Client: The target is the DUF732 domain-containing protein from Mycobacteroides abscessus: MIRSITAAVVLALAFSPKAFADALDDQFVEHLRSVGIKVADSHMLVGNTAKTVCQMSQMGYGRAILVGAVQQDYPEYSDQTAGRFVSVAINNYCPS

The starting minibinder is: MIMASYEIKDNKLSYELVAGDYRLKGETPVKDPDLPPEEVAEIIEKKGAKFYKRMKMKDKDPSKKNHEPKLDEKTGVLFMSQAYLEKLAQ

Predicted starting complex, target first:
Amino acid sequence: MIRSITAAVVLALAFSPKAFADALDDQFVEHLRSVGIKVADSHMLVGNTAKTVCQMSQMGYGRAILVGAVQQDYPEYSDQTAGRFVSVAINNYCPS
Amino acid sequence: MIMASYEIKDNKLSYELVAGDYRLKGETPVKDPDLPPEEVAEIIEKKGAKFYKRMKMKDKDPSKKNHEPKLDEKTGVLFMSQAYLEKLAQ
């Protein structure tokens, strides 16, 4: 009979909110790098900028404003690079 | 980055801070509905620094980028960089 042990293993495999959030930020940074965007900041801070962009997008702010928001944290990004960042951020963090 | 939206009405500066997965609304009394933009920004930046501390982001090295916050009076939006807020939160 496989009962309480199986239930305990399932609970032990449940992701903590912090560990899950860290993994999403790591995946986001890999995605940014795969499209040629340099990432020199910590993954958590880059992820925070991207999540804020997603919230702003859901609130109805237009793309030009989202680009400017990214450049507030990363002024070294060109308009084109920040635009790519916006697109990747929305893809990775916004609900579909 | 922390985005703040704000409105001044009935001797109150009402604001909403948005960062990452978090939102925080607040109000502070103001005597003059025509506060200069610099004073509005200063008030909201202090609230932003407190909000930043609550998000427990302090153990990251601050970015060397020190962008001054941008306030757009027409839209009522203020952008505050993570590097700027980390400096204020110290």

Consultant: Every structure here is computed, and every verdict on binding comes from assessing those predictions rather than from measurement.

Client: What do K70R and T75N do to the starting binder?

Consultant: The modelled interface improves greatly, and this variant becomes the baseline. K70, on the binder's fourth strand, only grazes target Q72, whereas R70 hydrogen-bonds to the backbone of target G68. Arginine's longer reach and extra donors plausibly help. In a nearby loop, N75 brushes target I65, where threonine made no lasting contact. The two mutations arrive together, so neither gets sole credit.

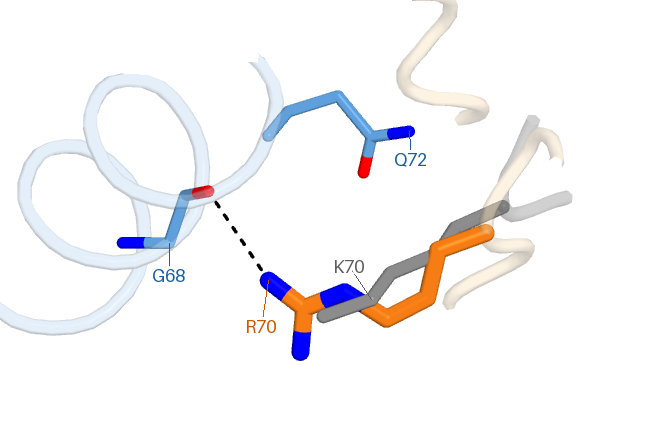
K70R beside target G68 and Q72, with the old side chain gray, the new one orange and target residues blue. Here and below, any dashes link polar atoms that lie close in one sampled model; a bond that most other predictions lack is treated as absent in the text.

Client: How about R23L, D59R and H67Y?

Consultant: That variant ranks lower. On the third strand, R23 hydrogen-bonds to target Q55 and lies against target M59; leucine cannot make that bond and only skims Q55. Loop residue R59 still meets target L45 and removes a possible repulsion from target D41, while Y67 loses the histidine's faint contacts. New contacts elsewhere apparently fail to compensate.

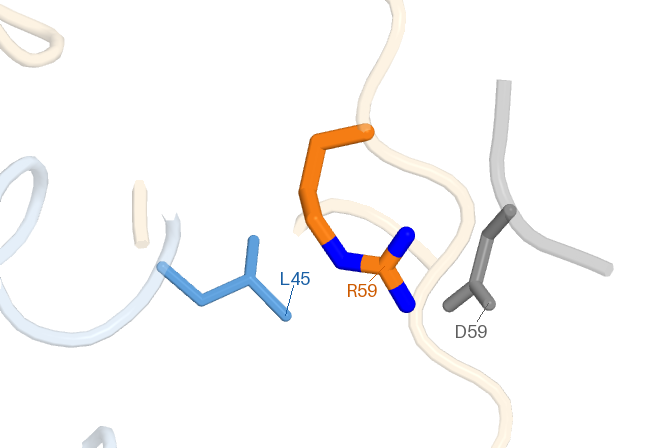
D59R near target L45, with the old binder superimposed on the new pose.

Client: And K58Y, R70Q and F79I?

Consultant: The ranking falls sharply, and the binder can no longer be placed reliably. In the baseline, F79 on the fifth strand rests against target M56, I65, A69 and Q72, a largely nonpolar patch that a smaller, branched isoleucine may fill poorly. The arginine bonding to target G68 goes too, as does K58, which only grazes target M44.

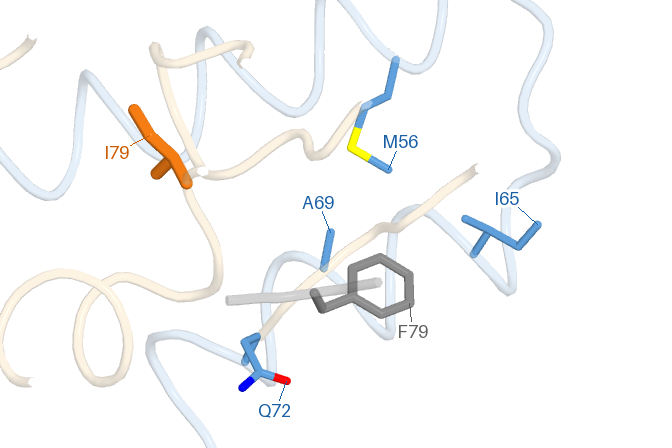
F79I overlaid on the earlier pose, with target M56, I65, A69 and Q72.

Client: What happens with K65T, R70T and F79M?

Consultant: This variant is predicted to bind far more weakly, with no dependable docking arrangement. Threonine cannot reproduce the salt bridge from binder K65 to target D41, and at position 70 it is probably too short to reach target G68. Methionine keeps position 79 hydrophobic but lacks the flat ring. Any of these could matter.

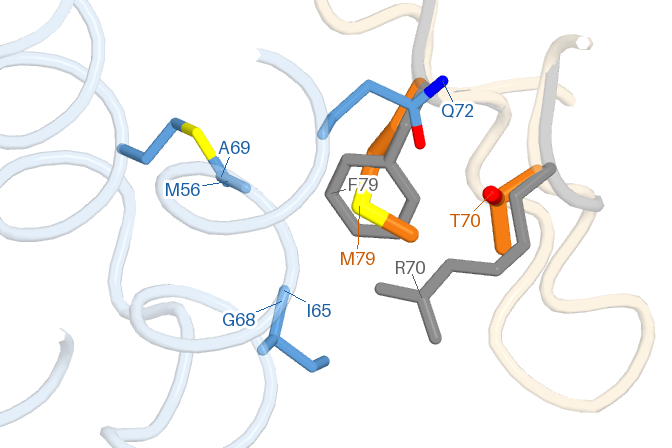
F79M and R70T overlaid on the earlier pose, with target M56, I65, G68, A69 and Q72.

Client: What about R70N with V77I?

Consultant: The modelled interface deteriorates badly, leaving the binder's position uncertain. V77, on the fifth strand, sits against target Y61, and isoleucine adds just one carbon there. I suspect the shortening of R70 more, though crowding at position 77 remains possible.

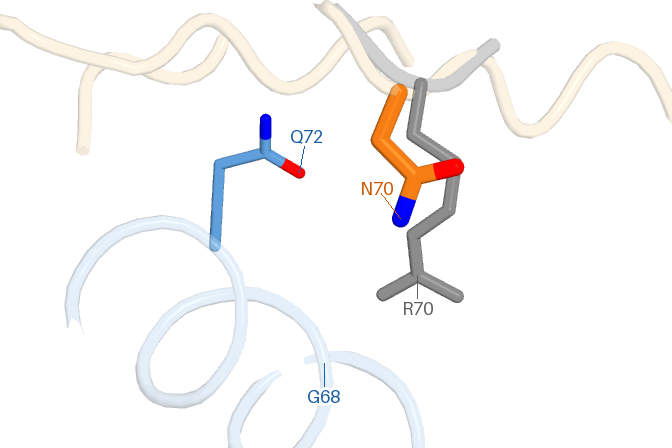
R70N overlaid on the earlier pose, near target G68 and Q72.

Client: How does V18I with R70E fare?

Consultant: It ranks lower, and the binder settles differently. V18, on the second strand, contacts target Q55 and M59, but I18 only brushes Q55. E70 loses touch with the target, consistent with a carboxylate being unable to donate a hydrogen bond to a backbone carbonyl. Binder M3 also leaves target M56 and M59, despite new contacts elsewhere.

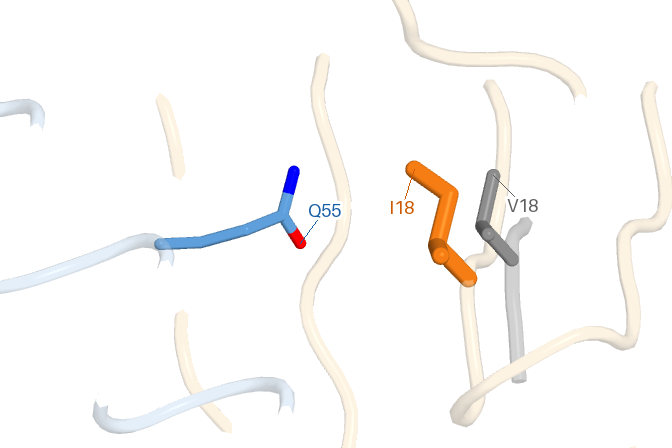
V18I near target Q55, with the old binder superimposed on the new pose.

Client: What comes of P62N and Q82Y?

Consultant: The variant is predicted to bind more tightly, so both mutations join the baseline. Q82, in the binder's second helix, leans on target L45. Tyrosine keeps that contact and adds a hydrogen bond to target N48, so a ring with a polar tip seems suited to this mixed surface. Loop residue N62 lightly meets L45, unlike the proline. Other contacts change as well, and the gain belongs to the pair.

--------

Please show every line of the material that contains the string "fifth".

Consultant: The ranking falls sharply, and the binder can no longer be placed reliably. In the baseline, F79 on the fifth strand rests against target M56, I65, A69 and Q72, a largely nonpolar patch that a smaller, branched isoleucine may fill poorly. The arginine bonding to target G68 goes too, as does K58, which only grazes target M44.
Consultant: The modelled interface deteriorates badly, leaving the binder's position uncertain. V77, on the fifth strand, sits against target Y61, and isoleucine adds just one carbon there. I suspect the shortening of R70 more, though crowding at position 77 remains possible.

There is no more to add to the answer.